可以看出,簠斋所藏之镜铭与赏心斋所藏之镜铭是很接近的,如二者均言“湅治××去×宰”,而包括三槐堂藏镜在内,几面镜铭亦均言“宜孙子”或“利孙子”,首句亦均有“桼言(七言)”、“纪”等。据此,我们认为赏心斋所藏镜铭首句之“止”当读为“始”。古音“止”为章母之部字,“始”为书母之部字。二字韵部同,而声母同为舌上音,音近可通。“臺”与“台”的关系是很密切的,《吕氏春秋·任数》“向者,煤炱入甑中,”《文选》陆机《君子行》李注引高注:“炱读作臺。”而古文字中“臺”上部所从经常被改为“止”,实则是从“止”声,如“侯马盟书”中“台”作。说明“止”与“台”是可通的,而“始”从“台”声。因此,“止”与“始”可相通假。
又《孟子·梁惠王下》“汤一争,自葛始,”《初学记· 帝部》引“始”作“载”。《春秋· 僖公五年》“会王世子于首止”,《公羊传》及《谷梁传》“首止”均作“首戴”。“戴”与“载”声符相同,这也间接说明“止”与“始”没有问题是可以通假的。

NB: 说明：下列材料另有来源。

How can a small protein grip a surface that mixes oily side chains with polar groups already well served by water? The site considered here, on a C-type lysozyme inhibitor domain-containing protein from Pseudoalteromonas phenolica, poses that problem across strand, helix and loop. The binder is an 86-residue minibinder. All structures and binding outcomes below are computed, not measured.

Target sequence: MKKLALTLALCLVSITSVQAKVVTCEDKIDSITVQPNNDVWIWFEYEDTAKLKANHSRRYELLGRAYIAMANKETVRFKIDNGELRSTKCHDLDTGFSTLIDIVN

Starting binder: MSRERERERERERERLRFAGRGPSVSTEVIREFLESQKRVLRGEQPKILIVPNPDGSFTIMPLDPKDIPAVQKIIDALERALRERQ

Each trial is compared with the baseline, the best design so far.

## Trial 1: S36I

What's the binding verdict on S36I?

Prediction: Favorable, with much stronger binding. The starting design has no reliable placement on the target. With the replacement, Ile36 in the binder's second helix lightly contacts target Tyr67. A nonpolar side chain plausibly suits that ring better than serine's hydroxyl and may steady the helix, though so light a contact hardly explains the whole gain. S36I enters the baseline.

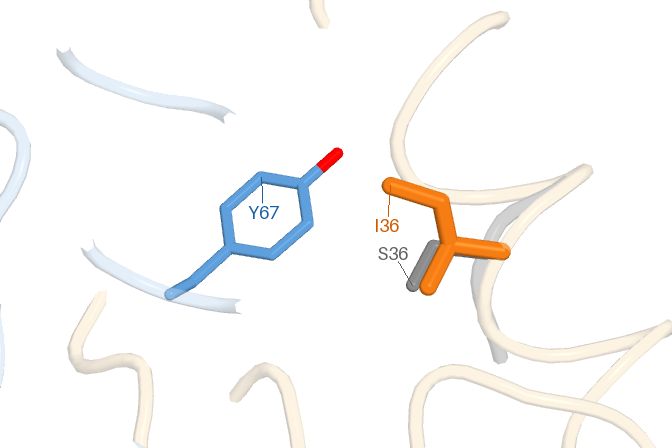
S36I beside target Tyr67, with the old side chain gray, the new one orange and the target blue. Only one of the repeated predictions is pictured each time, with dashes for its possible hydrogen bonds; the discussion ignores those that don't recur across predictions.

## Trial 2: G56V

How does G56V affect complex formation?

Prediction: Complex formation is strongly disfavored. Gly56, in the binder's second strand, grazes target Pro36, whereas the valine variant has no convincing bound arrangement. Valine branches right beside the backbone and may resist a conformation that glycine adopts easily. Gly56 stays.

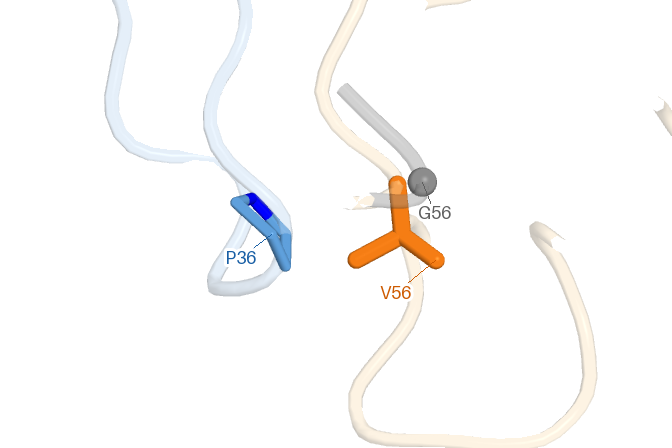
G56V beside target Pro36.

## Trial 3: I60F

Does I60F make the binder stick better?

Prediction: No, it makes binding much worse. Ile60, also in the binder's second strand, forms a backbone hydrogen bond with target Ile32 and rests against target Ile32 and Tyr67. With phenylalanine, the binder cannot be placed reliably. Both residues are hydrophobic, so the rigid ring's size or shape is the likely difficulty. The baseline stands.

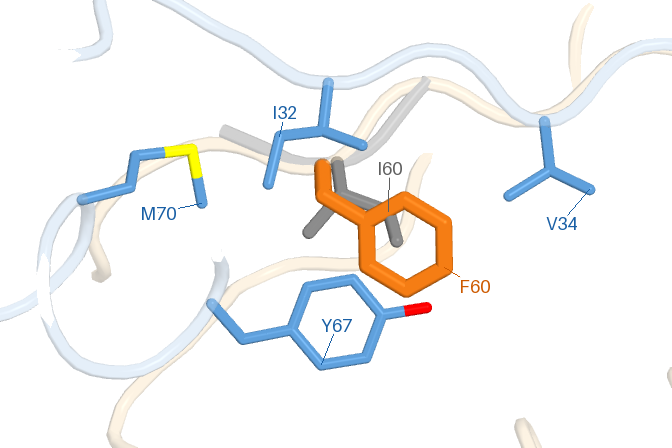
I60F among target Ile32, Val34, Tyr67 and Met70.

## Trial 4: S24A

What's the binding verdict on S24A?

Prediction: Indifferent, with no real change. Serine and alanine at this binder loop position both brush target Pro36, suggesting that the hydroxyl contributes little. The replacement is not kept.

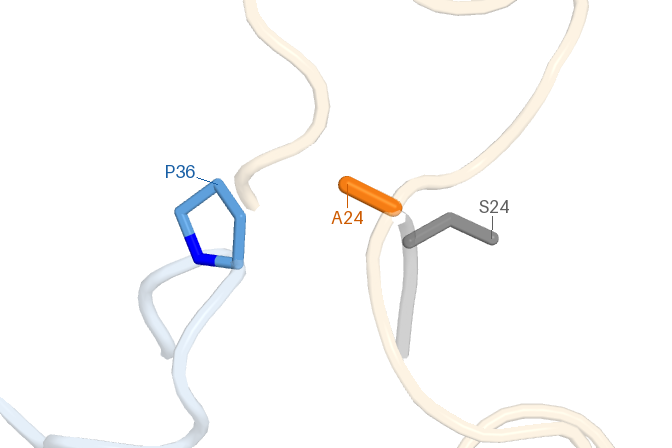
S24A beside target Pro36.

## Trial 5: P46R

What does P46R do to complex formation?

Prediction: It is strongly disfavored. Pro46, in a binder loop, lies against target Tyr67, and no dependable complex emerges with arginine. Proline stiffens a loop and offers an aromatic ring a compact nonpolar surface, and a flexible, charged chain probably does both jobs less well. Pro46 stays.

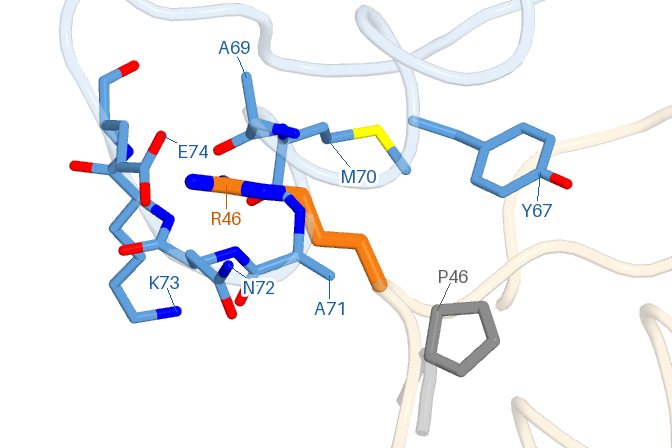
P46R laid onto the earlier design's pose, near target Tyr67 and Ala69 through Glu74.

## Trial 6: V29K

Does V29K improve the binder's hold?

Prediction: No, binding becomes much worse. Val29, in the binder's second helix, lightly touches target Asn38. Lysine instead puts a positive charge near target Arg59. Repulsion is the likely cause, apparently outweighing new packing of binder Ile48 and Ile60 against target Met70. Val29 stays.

“止”若读为本字,则置于句首便难以解释,而如读为“始”则无此窒碍,且可与簠斋藏镜等铭文首句相协调。
在《浙江出土铜镜》一书中,著录有一面铜镜,其铭文为:
桼言之止(此)镜,青龙居左虎居右,辟去不详(祥)宜……[7]
此镜铭未完,这种因空间布局等原因导致镜铭戛然而止的情况在汉镜中是很常见的。其中括号内的字为整理者王士伦所加,当是其以为应读为此字,“详”读为“祥”是没有问题的,但是“止”读为“此”则误,二字虽然古音很近,可以通假,但是读“止”为“此”,似乎没有意义,且无法与其它镜铭联系。根据前面的研究,我们以为此“止”亦当读为“始”,若此,则与簠斋镜铭之“桼言之始”正相吻合,而观此几面铜镜(包括本文未举的几面),除簠斋藏镜(1)为禽兽博局镜外均是四神博局镜,而无论是禽兽博局镜还是四神博局镜均是流行于新莽至东汉早期这一特定时期内的。从花纹限定的时代来看,将“止”读为“始”也当是正确的。

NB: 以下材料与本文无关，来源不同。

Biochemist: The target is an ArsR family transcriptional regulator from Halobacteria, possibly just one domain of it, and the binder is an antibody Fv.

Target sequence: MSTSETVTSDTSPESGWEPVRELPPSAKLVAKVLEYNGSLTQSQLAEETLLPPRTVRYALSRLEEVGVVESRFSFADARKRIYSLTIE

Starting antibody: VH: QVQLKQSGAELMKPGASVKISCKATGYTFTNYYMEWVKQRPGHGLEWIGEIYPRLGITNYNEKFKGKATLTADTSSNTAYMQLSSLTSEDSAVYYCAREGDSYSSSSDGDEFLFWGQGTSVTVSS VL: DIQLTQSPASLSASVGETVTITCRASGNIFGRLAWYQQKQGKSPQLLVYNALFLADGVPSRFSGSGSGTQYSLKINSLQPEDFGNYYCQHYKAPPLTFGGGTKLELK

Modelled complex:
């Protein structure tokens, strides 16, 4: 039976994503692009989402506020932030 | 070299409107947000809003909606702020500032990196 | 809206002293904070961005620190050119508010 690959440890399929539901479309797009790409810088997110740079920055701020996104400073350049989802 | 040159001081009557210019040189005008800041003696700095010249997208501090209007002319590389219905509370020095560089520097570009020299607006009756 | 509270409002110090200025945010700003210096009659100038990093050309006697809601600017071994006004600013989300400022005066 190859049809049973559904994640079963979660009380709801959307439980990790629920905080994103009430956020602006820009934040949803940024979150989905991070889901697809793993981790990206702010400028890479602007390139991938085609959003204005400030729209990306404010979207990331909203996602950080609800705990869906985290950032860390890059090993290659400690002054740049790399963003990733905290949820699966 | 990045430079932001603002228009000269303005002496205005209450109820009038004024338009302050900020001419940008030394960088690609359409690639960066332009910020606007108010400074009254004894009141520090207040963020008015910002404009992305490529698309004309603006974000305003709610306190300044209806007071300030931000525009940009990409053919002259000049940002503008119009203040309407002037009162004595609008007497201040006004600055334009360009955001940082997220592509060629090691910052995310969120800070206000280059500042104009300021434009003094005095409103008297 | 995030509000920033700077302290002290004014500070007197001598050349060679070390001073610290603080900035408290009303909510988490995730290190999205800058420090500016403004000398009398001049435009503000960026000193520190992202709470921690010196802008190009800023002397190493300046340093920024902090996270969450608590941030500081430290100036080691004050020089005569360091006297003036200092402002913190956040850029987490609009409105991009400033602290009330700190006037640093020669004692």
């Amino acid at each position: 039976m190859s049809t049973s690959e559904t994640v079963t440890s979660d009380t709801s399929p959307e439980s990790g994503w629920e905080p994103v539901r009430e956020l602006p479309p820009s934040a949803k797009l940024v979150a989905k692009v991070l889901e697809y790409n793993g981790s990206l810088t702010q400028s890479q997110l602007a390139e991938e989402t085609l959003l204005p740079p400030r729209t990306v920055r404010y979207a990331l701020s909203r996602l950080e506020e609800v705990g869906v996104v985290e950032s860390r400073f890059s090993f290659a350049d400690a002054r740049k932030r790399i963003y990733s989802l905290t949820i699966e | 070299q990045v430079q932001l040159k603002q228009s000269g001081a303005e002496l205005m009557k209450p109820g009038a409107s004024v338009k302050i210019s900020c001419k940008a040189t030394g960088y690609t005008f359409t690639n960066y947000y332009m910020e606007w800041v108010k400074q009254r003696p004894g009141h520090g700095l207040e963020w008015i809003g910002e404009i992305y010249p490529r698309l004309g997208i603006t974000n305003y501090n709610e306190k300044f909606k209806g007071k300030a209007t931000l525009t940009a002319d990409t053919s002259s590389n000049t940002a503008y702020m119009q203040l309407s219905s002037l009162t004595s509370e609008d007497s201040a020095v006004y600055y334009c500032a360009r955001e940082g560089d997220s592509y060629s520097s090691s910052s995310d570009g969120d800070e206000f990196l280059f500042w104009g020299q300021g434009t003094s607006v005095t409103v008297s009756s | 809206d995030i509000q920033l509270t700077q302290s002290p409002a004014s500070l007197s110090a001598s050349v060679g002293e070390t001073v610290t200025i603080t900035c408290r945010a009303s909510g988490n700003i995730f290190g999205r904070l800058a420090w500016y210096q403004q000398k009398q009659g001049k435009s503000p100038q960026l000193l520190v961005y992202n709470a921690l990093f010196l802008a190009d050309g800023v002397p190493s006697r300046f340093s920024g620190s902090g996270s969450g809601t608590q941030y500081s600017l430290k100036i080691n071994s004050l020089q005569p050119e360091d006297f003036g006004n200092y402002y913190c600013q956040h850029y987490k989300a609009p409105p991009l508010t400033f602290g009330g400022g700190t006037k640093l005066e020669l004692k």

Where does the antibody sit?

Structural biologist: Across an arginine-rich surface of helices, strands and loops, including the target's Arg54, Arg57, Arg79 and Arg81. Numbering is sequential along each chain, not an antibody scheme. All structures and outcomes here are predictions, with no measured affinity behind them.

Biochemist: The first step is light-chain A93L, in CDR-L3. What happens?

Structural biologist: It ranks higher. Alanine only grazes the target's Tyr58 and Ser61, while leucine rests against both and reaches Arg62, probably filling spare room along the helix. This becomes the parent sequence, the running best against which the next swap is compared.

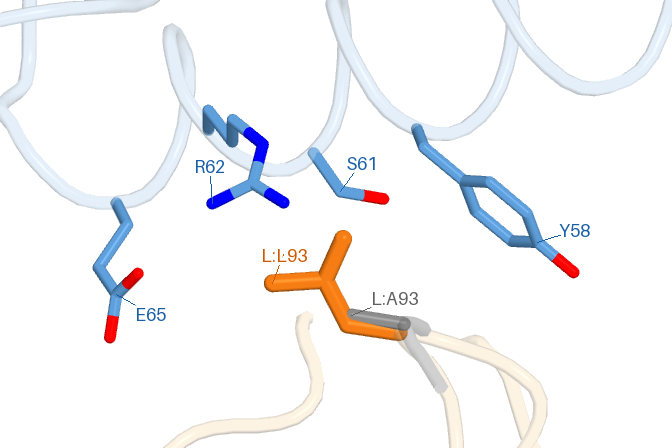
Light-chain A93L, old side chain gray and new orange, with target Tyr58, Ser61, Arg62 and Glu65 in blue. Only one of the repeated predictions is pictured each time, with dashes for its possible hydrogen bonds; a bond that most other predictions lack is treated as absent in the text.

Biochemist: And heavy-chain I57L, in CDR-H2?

先秦或两汉时期的通假情况十分复杂,很多是传世文献可见且被我们所熟悉的,有些则只能通过出土文献等才逐渐为我们所了解。如《诗·硕人》“谭公维私”,武汉市文物商店所收硕人镜铭诗作“登公维私。”罗福颐认为“登公”即“邓公,”[8]李学勤则认为“谭国在山东历城东南,与齐、卫相近。‘登’不能是距齐绝远的邓国,这实际仍是通假,‘谭’侵部,‘登’蒸部,是收-m与收-ng的通转”[9]。按,齐、卫、邢、谭于地理位置上均相距不远,而邓国则与之甚远,李先生所言甚确。然而“谭”、“登”通假,古籍绝无此例。赖有此铜镜铭文,我们才知道二字相通之证。又如《诗·北风》“北风其凉,雨雪其雱”,“阜阳汉简” “雱”作“兵”,按,兵古音在帮母阳部,雱则为滂母阳部,十分接近,然而传世古籍中却从未见有二字相通者,借由“阜阳汉简”我们才获得二字亦可通假。“止”与“始”传世古籍中亦未见有相通,然而如前面所举两例,借由汉镜铭文,我们才知道二字是可以互借的。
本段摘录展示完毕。